Task input START

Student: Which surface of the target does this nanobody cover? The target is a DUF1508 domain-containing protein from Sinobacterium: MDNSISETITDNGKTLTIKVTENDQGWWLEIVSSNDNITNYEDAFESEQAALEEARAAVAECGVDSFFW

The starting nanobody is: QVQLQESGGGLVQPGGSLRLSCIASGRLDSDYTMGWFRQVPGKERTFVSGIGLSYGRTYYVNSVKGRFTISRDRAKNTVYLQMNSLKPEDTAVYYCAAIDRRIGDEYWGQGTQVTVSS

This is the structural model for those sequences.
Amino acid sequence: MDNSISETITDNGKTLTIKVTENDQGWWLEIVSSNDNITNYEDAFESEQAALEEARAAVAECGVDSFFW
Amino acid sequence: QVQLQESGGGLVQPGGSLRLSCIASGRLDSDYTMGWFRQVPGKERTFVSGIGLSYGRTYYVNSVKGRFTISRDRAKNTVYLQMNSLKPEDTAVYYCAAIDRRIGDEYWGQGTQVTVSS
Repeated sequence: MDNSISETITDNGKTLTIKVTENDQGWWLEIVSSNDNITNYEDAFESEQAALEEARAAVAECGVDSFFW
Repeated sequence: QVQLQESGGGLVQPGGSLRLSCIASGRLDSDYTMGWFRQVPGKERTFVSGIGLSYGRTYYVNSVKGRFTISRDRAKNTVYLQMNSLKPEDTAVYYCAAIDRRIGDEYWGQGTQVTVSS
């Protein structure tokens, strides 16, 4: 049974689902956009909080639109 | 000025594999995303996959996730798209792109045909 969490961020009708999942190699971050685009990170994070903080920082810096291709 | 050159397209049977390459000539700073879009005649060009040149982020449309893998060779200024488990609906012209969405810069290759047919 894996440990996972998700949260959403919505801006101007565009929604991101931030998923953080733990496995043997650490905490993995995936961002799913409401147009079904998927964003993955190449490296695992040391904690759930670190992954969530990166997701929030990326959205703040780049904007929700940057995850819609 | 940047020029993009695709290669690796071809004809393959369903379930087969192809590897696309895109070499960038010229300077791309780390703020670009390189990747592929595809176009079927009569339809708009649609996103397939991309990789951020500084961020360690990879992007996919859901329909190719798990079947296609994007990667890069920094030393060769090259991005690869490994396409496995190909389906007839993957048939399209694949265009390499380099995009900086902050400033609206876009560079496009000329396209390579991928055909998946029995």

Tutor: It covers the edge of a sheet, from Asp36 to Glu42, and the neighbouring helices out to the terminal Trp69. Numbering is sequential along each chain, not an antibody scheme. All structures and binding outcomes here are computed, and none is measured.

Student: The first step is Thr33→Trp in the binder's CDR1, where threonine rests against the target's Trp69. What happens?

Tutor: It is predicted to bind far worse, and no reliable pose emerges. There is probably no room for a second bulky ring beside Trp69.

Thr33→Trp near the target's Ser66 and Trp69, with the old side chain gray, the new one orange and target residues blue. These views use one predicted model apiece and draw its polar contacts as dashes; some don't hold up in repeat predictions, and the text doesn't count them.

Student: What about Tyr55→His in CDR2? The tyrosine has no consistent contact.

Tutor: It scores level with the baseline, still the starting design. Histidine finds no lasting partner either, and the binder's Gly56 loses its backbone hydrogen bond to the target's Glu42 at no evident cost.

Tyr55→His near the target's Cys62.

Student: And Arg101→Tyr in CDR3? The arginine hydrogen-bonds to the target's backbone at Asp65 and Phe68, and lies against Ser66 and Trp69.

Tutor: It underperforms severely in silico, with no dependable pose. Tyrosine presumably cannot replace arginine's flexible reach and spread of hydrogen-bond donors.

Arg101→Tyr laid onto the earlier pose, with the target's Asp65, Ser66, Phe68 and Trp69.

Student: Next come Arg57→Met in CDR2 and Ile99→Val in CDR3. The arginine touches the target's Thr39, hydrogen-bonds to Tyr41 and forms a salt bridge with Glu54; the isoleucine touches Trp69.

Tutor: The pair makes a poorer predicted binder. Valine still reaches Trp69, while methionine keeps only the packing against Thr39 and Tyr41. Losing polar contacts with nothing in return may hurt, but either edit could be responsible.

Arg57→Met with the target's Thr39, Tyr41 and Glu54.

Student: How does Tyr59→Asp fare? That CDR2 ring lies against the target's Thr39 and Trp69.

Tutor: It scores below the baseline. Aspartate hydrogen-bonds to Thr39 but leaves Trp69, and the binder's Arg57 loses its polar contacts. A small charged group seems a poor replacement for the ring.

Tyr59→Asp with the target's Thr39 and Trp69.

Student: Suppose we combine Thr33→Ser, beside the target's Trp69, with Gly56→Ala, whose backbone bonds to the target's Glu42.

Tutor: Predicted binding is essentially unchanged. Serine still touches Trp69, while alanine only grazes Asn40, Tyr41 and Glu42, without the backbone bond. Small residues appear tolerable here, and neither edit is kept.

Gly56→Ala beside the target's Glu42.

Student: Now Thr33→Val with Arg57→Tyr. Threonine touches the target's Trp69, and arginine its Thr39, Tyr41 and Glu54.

Task input END

Write out every entry exactly as given.

_Task answer_
Student: Which surface of the target does this nanobody cover? The target is a DUF1508 domain-containing protein from Sinobacterium: MDNSISETITDNGKTLTIKVTENDQGWWLEIVSSNDNITNYEDAFESEQAALEEARAAVAECGVDSFFW

The starting nanobody is: QVQLQESGGGLVQPGGSLRLSCIASGRLDSDYTMGWFRQVPGKERTFVSGIGLSYGRTYYVNSVKGRFTISRDRAKNTVYLQMNSLKPEDTAVYYCAAIDRRIGDEYWGQGTQVTVSS

This is the structural model for those sequences.
Amino acid sequence: MDNSISETITDNGKTLTIKVTENDQGWWLEIVSSNDNITNYEDAFESEQAALEEARAAVAECGVDSFFW
Amino acid sequence: QVQLQESGGGLVQPGGSLRLSCIASGRLDSDYTMGWFRQVPGKERTFVSGIGLSYGRTYYVNSVKGRFTISRDRAKNTVYLQMNSLKPEDTAVYYCAAIDRRIGDEYWGQGTQVTVSS
Repeated sequence: MDNSISETITDNGKTLTIKVTENDQGWWLEIVSSNDNITNYEDAFESEQAALEEARAAVAECGVDSFFW
Repeated sequence: QVQLQESGGGLVQPGGSLRLSCIASGRLDSDYTMGWFRQVPGKERTFVSGIGLSYGRTYYVNSVKGRFTISRDRAKNTVYLQMNSLKPEDTAVYYCAAIDRRIGDEYWGQGTQVTVSS
């Protein structure tokens, strides 16, 4: 049974689902956009909080639109 | 000025594999995303996959996730798209792109045909 969490961020009708999942190699971050685009990170994070903080920082810096291709 | 050159397209049977390459000539700073879009005649060009040149982020449309893998060779200024488990609906012209969405810069290759047919 894996440990996972998700949260959403919505801006101007565009929604991101931030998923953080733990496995043997650490905490993995995936961002799913409401147009079904998927964003993955190449490296695992040391904690759930670190992954969530990166997701929030990326959205703040780049904007929700940057995850819609 | 940047020029993009695709290669690796071809004809393959369903379930087969192809590897696309895109070499960038010229300077791309780390703020670009390189990747592929595809176009079927009569339809708009649609996103397939991309990789951020500084961020360690990879992007996919859901329909190719798990079947296609994007990667890069920094030393060769090259991005690869490994396409496995190909389906007839993957048939399209694949265009390499380099995009900086902050400033609206876009560079496009000329396209390579991928055909998946029995």

Tutor: It covers the edge of a sheet, from Asp36 to Glu42, and the neighbouring helices out to the terminal Trp69. Numbering is sequential along each chain, not an antibody scheme. All structures and binding outcomes here are computed, and none is measured.

Student: The first step is Thr33→Trp in the binder's CDR1, where threonine rests against the target's Trp69. What happens?

Tutor: It is predicted to bind far worse, and no reliable pose emerges. There is probably no room for a second bulky ring beside Trp69.

Thr33→Trp near the target's Ser66 and Trp69, with the old side chain gray, the new one orange and target residues blue. These views use one predicted model apiece and draw its polar contacts as dashes; some don't hold up in repeat predictions, and the text doesn't count them.

Student: What about Tyr55→His in CDR2? The tyrosine has no consistent contact.

Tutor: It scores level with the baseline, still the starting design. Histidine finds no lasting partner either, and the binder's Gly56 loses its backbone hydrogen bond to the target's Glu42 at no evident cost.

Tyr55→His near the target's Cys62.

Student: And Arg101→Tyr in CDR3? The arginine hydrogen-bonds to the target's backbone at Asp65 and Phe68, and lies against Ser66 and Trp69.

Tutor: It underperforms severely in silico, with no dependable pose. Tyrosine presumably cannot replace arginine's flexible reach and spread of hydrogen-bond donors.

Arg101→Tyr laid onto the earlier pose, with the target's Asp65, Ser66, Phe68 and Trp69.

Student: Next come Arg57→Met in CDR2 and Ile99→Val in CDR3. The arginine touches the target's Thr39, hydrogen-bonds to Tyr41 and forms a salt bridge with Glu54; the isoleucine touches Trp69.

Tutor: The pair makes a poorer predicted binder. Valine still reaches Trp69, while methionine keeps only the packing against Thr39 and Tyr41. Losing polar contacts with nothing in return may hurt, but either edit could be responsible.

Arg57→Met with the target's Thr39, Tyr41 and Glu54.

Student: How does Tyr59→Asp fare? That CDR2 ring lies against the target's Thr39 and Trp69.

Tutor: It scores below the baseline. Aspartate hydrogen-bonds to Thr39 but leaves Trp69, and the binder's Arg57 loses its polar contacts. A small charged group seems a poor replacement for the ring.

Tyr59→Asp with the target's Thr39 and Trp69.

Student: Suppose we combine Thr33→Ser, beside the target's Trp69, with Gly56→Ala, whose backbone bonds to the target's Glu42.

Tutor: Predicted binding is essentially unchanged. Serine still touches Trp69, while alanine only grazes Asn40, Tyr41 and Glu42, without the backbone bond. Small residues appear tolerable here, and neither edit is kept.

Gly56→Ala beside the target's Glu42.

Student: Now Thr33→Val with Arg57→Tyr. Threonine touches the target's Trp69, and arginine its Thr39, Tyr41 and Glu54.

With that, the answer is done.